Stored items
■ ■ ■ ■ ■ ■ ■
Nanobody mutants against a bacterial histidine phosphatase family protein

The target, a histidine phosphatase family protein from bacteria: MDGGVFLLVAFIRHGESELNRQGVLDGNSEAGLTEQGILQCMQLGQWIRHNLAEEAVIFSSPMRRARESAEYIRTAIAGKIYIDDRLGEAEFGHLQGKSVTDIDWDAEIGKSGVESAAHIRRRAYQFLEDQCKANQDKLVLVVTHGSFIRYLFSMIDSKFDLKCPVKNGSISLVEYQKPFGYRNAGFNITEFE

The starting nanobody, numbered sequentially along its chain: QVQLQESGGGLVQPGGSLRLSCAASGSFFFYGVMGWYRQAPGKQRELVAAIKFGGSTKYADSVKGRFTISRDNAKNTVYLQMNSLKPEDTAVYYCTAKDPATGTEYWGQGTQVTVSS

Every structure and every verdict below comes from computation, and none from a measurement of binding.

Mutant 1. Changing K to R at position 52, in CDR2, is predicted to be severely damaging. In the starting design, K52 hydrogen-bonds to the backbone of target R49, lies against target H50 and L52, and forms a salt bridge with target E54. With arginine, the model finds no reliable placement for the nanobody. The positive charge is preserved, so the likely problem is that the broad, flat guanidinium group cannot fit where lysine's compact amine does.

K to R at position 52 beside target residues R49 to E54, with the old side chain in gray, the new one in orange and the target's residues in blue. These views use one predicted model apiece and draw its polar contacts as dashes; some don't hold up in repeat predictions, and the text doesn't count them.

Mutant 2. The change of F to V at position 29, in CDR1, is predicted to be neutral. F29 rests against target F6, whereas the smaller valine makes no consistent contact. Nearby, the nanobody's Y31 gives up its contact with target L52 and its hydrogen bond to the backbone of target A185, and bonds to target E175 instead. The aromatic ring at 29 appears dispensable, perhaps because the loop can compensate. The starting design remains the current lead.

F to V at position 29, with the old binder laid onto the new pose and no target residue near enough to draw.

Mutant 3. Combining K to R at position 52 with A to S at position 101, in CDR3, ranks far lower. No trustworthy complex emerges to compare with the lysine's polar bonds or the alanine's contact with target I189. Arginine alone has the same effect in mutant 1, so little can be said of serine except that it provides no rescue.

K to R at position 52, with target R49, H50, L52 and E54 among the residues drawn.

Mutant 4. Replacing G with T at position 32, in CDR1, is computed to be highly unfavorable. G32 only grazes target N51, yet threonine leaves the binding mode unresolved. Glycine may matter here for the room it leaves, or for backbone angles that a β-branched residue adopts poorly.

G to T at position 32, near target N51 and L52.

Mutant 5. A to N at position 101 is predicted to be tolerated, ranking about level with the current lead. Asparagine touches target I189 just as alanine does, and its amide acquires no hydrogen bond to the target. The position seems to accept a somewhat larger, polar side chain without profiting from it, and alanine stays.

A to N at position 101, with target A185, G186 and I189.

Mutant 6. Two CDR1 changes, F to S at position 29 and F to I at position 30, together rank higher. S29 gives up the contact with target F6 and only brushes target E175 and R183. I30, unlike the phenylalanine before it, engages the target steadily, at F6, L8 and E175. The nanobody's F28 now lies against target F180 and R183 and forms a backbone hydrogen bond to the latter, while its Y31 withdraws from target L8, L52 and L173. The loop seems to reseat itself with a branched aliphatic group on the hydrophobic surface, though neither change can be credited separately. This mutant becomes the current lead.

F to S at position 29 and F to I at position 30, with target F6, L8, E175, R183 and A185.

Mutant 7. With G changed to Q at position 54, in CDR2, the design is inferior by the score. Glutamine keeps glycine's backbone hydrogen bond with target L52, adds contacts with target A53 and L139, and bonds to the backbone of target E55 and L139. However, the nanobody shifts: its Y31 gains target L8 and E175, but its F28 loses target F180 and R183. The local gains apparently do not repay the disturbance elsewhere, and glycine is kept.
■ ■ ■ ■ ■ ■ ■
## TASK BRIEF
Up to and including the line that holds "K to R at position 52 beside", reproduce the records above exactly from their first line, and give nothing else.

## OUTPUT OF THE EXERCISE
Nanobody mutants against a bacterial histidine phosphatase family protein

The target, a histidine phosphatase family protein from bacteria: MDGGVFLLVAFIRHGESELNRQGVLDGNSEAGLTEQGILQCMQLGQWIRHNLAEEAVIFSSPMRRARESAEYIRTAIAGKIYIDDRLGEAEFGHLQGKSVTDIDWDAEIGKSGVESAAHIRRRAYQFLEDQCKANQDKLVLVVTHGSFIRYLFSMIDSKFDLKCPVKNGSISLVEYQKPFGYRNAGFNITEFE

The starting nanobody, numbered sequentially along its chain: QVQLQESGGGLVQPGGSLRLSCAASGSFFFYGVMGWYRQAPGKQRELVAAIKFGGSTKYADSVKGRFTISRDNAKNTVYLQMNSLKPEDTAVYYCTAKDPATGTEYWGQGTQVTVSS

Every structure and every verdict below comes from computation, and none from a measurement of binding.

Mutant 1. Changing K to R at position 52, in CDR2, is predicted to be severely damaging. In the starting design, K52 hydrogen-bonds to the backbone of target R49, lies against target H50 and L52, and forms a salt bridge with target E54. With arginine, the model finds no reliable placement for the nanobody. The positive charge is preserved, so the likely problem is that the broad, flat guanidinium group cannot fit where lysine's compact amine does.

K to R at position 52 beside target residues R49 to E54, with the old side chain in gray, the new one in orange and the target's residues in blue. These views use one predicted model apiece and draw its polar contacts as dashes; some don't hold up in repeat predictions, and the text doesn't count them.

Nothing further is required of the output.